Sintomas como icterícia, aumento de volume abdominal ou confusão mental só aparecem, em geral, em fases avançadas, quando a doença já evoluiu para cirrose, que é uma doença crônica do fígado. Mas por que isso acontece? Porque a grande maioria dos pacientes é assintomática. Assim, a gordura no fígado só costuma ser descoberta por acaso, seja num ultrassom de rotina ou num exame de sangue.

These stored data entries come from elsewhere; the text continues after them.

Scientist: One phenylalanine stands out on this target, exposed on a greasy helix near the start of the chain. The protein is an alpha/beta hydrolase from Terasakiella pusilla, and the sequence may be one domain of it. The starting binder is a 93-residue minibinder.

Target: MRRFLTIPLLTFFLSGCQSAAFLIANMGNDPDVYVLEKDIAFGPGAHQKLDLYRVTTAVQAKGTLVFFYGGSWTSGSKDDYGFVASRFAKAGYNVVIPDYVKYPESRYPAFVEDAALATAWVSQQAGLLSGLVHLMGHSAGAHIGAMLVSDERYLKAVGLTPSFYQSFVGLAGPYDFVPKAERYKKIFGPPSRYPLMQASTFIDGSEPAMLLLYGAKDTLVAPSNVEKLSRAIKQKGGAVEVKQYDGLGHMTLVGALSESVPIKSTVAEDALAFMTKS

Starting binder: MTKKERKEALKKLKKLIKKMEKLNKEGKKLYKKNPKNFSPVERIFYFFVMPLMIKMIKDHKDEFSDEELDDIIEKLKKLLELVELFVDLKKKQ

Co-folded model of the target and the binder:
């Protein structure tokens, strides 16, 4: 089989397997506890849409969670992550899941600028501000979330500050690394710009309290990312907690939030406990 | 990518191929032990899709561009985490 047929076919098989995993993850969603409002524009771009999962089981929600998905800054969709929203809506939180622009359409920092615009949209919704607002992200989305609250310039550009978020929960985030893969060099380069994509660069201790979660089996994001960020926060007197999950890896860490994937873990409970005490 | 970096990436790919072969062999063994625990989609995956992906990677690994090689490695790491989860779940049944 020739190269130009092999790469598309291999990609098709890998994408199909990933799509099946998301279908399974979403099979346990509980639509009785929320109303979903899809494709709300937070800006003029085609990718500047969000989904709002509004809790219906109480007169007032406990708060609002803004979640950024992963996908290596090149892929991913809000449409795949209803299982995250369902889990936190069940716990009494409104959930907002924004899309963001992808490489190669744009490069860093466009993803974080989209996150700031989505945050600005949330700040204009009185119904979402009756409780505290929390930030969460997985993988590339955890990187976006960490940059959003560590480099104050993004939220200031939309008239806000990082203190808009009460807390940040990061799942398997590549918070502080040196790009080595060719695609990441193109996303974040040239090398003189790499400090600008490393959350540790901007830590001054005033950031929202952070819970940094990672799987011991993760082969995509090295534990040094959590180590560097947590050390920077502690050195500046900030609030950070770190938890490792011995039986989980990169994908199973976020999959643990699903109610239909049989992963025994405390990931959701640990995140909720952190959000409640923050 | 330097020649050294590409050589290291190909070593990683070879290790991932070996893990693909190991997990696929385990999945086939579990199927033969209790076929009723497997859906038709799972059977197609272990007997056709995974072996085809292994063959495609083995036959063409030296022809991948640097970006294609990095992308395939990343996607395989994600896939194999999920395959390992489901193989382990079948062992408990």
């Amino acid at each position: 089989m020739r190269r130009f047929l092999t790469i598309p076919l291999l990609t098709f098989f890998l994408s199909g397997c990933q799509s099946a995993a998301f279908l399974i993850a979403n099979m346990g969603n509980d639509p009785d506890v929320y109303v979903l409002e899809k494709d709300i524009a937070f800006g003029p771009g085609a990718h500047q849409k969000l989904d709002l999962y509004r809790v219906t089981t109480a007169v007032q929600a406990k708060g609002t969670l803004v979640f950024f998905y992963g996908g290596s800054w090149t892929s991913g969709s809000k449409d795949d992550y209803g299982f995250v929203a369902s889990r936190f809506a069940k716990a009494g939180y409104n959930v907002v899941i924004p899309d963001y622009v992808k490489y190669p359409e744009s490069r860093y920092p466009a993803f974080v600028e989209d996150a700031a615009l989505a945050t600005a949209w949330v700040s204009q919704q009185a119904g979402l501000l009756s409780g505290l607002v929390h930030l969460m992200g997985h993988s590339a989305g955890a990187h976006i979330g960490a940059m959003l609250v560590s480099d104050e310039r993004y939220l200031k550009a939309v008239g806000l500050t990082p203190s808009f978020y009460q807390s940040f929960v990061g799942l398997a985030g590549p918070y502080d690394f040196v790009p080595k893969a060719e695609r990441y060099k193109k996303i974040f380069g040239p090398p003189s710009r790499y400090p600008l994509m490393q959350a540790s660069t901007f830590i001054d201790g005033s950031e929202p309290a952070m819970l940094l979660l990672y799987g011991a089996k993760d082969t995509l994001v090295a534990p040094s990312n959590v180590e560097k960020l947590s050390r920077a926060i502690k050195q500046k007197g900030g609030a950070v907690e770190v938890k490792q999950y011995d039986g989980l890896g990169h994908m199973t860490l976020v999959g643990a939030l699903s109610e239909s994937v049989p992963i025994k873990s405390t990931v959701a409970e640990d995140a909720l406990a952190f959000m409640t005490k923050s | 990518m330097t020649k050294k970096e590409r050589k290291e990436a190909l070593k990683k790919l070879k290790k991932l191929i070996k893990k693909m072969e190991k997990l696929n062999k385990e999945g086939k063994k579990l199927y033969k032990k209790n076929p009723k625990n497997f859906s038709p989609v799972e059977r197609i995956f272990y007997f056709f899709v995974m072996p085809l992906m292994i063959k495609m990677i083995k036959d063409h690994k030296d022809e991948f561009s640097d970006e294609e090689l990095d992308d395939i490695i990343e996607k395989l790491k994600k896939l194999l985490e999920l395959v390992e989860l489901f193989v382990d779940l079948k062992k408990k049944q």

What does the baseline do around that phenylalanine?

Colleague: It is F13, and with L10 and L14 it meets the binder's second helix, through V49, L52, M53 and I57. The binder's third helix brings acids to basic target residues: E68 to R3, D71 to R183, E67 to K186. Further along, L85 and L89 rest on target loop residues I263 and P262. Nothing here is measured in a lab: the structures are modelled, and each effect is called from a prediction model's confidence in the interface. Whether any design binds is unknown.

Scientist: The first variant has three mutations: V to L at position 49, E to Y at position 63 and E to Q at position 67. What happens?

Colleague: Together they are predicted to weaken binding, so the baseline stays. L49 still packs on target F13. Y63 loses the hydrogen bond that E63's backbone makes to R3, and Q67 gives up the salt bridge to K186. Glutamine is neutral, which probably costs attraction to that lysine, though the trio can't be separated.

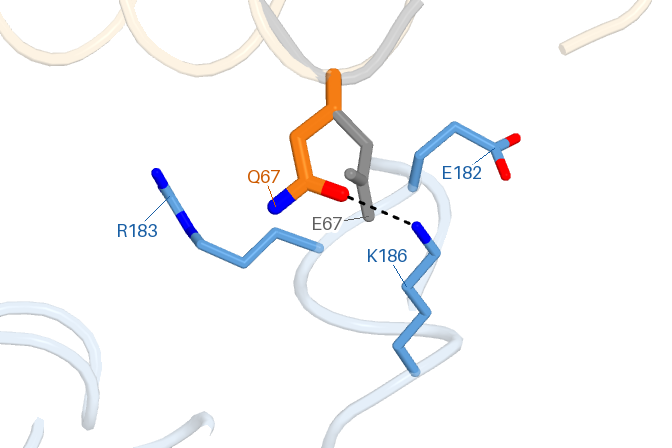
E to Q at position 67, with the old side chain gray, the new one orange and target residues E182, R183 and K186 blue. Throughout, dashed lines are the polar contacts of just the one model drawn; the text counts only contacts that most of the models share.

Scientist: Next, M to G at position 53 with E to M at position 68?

"Essa evolução silenciosa é exatamente o que torna a condição complexa, e reforça a importância de não ignorar exames alterados, mesmo quando a pessoa se sente bem", alerta Lourianne Cavalcante. Outra maneira de se prevenir é visitar o médico com regularidade para a realização de exames.

7 - Tratamento pede novo estilo de vida

Adotar hábitos saudáveis é o principal antídoto para a esteatose hepática. Assim, é preciso combinar perda de peso com reeducação alimentar (e vale o destaque para o padrão mediterrâneo; leia mais no final do texto!), além de redução de açúcares e itens ultraprocessados. Atividade física regular é imprescindível: os exercícios devem mixar treinos aeróbicos e de força. Também é fundamental tratar as doenças associadas como o diabetes, a hipertensão arterial e o colesterol elevado.

8 - Canetas emagrecedoras ajudam

Esses medicamentos têm mostrado eficácia contra a esteatose hepática. Já existe, inclusive, medicação aprovada especificamente para pacientes com doença gordurosa e presença de fibrose em graus moderados. Mesmo assim, não é suficiente confiar somente nas canetas, uma vez nenhum remédio substitui a mudança de hábitos.

9 - Mudança deve ser permanente

O tratamento contra gordura no fígado não tem começo, meio e fim. Ou seja, não basta melhorar a alimentação, perder peso e praticar exercícios físicos para recuperar o órgão e, depois de um tempo, abraçar a velha rotina.

Portanto, é preciso incorporar, e não apenas experimentar os novos hábitos. Isso porque, sem uma mudança permanente, a doença volta. "O acompanhamento periódico com especialista existe justamente para monitorar essa manutenção ao longo do tempo", frisa a médica.

10 - Consequências da doença não tratada

A presença de gordura no fígado pode se transformar em esteatohepatite, ou seja, gordura com inflamação. A etapa seguinte é a fibrose progressiva, isto é, a deterioração do tecido do órgão, e, em alguns casos, o câncer. "Sabemos que o câncer, neste contexto, pode surgir mesmo sem passar pela cirrose, o que é uma particularidade preocupante dessa doença", pontua a especialista.

Outro dado relevante: a esteatose hepática está associada a maior risco cardiovascular. Por isso, a principal causa de morte dos pacientes não é o fígado, e sim o coração. "É por isso que essa doença nunca deve ser encarada como algo restrito ao fígado, e sim como uma doença sistêmica", conclui a médica.

Principais escolhas da dieta mediterrânea:

  • frutas, legumes e verduras;
  • peixes e frutos do mar;
  • grãos integrais (arroz, pão e massas);
  • oleaginosas: castanhas, nozes, chia, linhaça, etc.;
  • queijo e iogurte naturais com moderação;
  • azeite de oliva como fonte de gordura.